The Rosen algorithm gives the count, so for example RosenNumberPartitionIterator(4, 2) generates the three arrays:
[1, 3]
[2, 2]
[3, 1]However, there are several ways to distribute the elements within these arrays. What I needed was an algorithm that would produce the 7 partitions, not just count their number of elements:
{ 1, 2, 3 }, { 4 }
{ 1, 2, 4 }, { 3 }
{ 1, 2 }, { 3, 4 }
{ 1, 3, 4 }, { 2 }
{ 1, 3 }, { 2, 4 }
{ 1, 4 }, { 2, 3 }
{ 1 }, { 2, 3, 4 }I have set up the two implementations as they provide two different and complementary results.
The implementation based on B. Djokić algorithm has been changed to a Stream API. It allows filtering the partitions during generation, typically to select only the ones with a specific number of parts, which is the main use case. This change also avoids huge memory consumption as the number of partitions grows up fast (there are more than 10 billions of partitions of a 16 elements set). On my computer, I was not able to go past 12 elements with the version that stored everything, but with the Stream version I could generate the 10 billions partitions for 16 elements (it took about 20 minutes on a desktop computer with an AMD Ryzen 5 3600 processor and 16GB RAM running Linux).
I have also added the computation of Bell numbers, as I used them in the validation tests.
axkr
commented
2 years ago If I'm using "multiple equal objects", i.e.
Arrays.asList(1, 2, 2, 4, 4)).collect(Collectors.toList()I get "duplicate" entries:
{1,2,2,4,4}
{1,2,2,4}{4}
{1,2,2,4}{4}
{1,2,2}{4,4}
...Is it possible to restrict the partitions iterator to the same number of partitions?
maisonobe
commented
2 years ago I don't think it is possible without storing all partitions and filtering duplicates afterwards.
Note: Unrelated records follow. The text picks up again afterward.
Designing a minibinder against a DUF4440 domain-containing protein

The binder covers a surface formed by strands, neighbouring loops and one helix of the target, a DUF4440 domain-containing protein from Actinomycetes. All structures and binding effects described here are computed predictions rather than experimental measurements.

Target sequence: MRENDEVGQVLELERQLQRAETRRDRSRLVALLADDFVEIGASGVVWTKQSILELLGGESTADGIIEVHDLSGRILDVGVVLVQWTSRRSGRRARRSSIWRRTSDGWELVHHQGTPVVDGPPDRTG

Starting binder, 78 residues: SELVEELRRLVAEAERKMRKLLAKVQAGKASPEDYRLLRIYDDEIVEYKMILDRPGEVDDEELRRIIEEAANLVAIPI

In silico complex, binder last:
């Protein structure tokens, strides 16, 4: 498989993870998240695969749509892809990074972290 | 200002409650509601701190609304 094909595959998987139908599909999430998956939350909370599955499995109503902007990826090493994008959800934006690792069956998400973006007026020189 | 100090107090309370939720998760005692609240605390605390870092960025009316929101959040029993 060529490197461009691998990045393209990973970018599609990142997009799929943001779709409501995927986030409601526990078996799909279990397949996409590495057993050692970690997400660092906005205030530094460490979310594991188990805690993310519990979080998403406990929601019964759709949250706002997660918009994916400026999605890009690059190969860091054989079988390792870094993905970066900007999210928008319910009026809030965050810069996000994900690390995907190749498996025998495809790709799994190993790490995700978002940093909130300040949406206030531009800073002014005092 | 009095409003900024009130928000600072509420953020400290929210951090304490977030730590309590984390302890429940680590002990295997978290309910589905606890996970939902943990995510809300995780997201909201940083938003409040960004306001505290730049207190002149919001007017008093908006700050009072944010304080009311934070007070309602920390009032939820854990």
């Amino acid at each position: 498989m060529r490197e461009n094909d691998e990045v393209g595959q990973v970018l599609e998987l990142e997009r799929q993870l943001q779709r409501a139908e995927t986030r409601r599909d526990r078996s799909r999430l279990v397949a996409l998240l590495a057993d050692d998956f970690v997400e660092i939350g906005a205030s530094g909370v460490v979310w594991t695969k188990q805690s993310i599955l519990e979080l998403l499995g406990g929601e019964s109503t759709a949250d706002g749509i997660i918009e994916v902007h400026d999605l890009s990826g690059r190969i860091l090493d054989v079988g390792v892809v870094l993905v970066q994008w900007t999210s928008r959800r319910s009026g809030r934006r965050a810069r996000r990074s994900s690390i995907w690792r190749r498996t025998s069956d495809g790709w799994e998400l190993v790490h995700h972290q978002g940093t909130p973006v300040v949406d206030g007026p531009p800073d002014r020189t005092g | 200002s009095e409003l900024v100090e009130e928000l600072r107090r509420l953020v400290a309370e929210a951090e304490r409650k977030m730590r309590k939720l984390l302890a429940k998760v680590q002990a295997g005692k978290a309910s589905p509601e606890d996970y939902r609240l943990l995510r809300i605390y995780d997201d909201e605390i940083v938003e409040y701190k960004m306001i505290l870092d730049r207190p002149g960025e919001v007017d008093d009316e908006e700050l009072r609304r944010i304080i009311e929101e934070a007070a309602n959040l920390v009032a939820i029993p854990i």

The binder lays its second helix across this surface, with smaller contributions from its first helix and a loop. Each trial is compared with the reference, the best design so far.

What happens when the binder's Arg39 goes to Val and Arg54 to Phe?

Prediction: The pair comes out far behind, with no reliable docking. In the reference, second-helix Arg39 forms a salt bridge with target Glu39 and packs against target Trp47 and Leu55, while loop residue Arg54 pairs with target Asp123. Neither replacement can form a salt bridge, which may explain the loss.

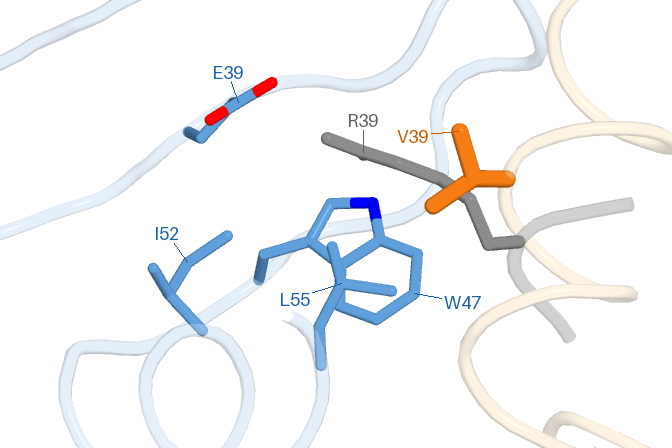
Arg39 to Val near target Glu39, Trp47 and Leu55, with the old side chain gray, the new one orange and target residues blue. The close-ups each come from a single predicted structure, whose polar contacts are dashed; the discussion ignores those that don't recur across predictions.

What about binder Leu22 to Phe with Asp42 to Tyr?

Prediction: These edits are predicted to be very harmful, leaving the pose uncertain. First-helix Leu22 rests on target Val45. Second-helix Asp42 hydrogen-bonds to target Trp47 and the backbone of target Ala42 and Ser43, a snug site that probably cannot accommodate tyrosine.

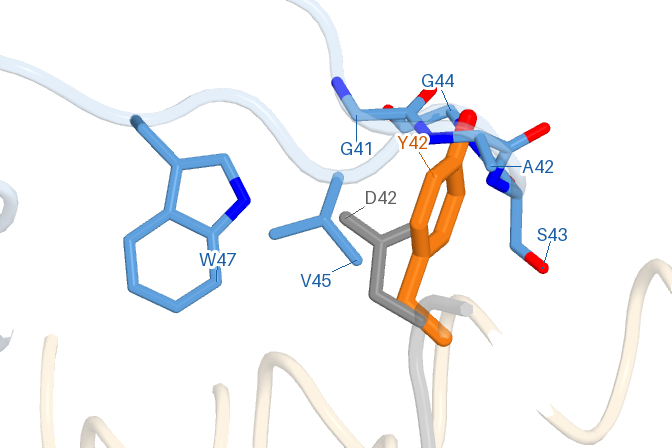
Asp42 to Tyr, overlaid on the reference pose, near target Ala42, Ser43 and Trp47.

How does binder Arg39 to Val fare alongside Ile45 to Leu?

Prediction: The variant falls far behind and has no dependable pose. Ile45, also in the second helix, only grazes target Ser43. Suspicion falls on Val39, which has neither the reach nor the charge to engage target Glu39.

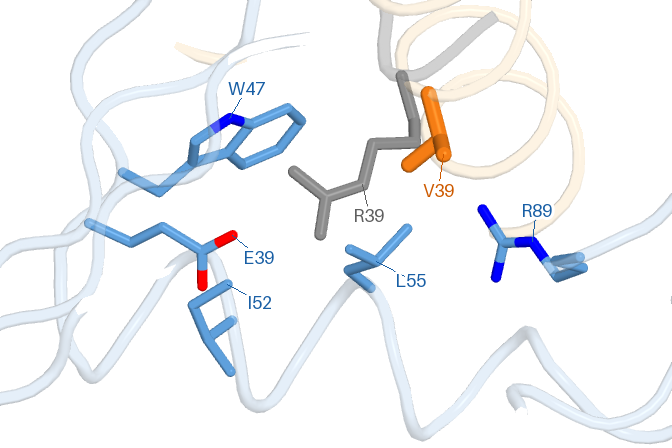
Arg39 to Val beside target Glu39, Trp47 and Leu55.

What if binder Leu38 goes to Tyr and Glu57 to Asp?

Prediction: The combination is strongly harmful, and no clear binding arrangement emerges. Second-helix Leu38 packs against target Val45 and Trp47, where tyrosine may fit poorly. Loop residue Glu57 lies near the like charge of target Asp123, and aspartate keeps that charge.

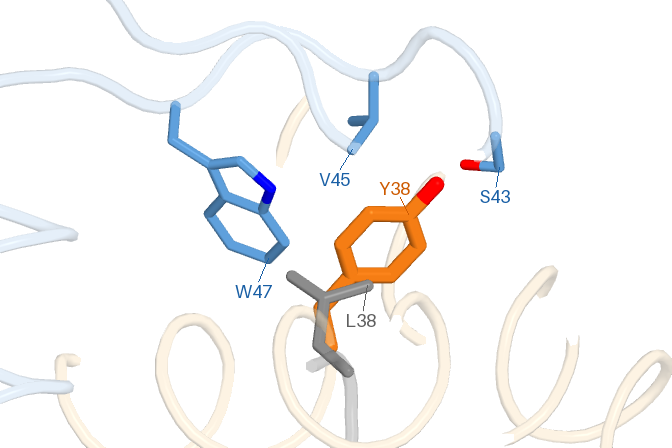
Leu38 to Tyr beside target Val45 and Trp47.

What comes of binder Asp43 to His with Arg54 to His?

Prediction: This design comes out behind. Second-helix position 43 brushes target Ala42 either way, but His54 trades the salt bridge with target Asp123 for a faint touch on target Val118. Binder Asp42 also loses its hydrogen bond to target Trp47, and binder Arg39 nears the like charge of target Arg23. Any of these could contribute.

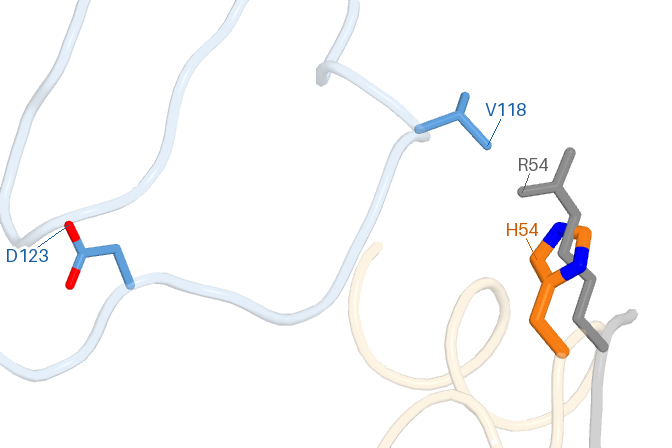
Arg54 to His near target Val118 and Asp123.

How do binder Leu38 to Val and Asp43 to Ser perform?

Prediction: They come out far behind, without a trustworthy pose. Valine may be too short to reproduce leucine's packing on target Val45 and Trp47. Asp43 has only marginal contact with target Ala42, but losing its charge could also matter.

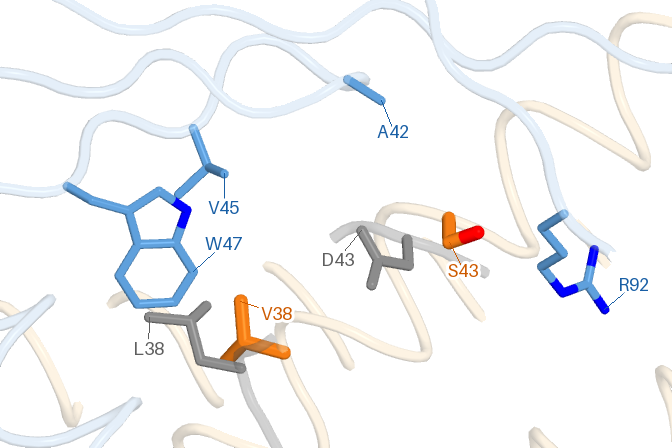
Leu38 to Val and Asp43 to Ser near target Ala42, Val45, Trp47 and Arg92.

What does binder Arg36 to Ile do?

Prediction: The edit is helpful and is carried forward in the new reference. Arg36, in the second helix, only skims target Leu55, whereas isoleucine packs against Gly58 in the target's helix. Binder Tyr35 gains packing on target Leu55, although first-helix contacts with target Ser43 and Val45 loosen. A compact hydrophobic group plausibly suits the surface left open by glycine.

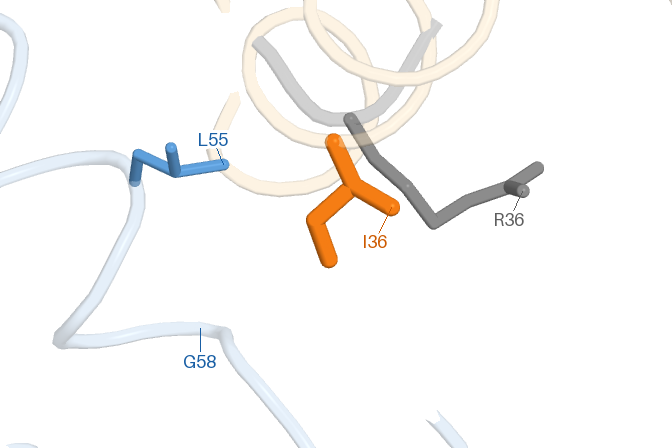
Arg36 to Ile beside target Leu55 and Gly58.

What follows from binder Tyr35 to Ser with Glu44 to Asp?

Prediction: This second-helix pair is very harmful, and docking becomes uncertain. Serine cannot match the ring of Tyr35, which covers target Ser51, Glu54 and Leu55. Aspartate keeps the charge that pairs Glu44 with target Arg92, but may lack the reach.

The reason is twofold:
One way to do it is post-processing the entries and filtering out.
axkr
commented
2 years ago Just tested with MMA.
The algorithm also seems to take the same combinations again for pattern-matching, if the elements are equal.
SetAttributes[h, {Flat,Orderless}]
ReplaceList[h[a,b,b,d],h[x_, y_,z_ ] :> {x, y ,z}]But for symbols like Plus and Times (which are the typical examples for Flat, Orderless functions) this is no problem, because argument evaluation of b+b gives 2*b and b*b gives b^2 as "new element" in the evaluated list.
So I think it's OK to try the same combination again in the iterator for this case.
As part of implementing #191, I came across a need to generate some partitions of a set of derivatives, like for example (∂²pᵢ/∂qₗ∂qₘ, ∂pj/∂qₙ), (∂²pᵢ/∂qₘ∂qₙ, ∂pj/∂qₗ), (∂²pᵢ/∂qₘ∂qₗ, ∂pj/∂qₘ) which correspond to all ways to partition the set of three variables qₗ, qₘ, qₙ into two sets.
A generic way to generate arbitrary partitions from a list of objects would be nice.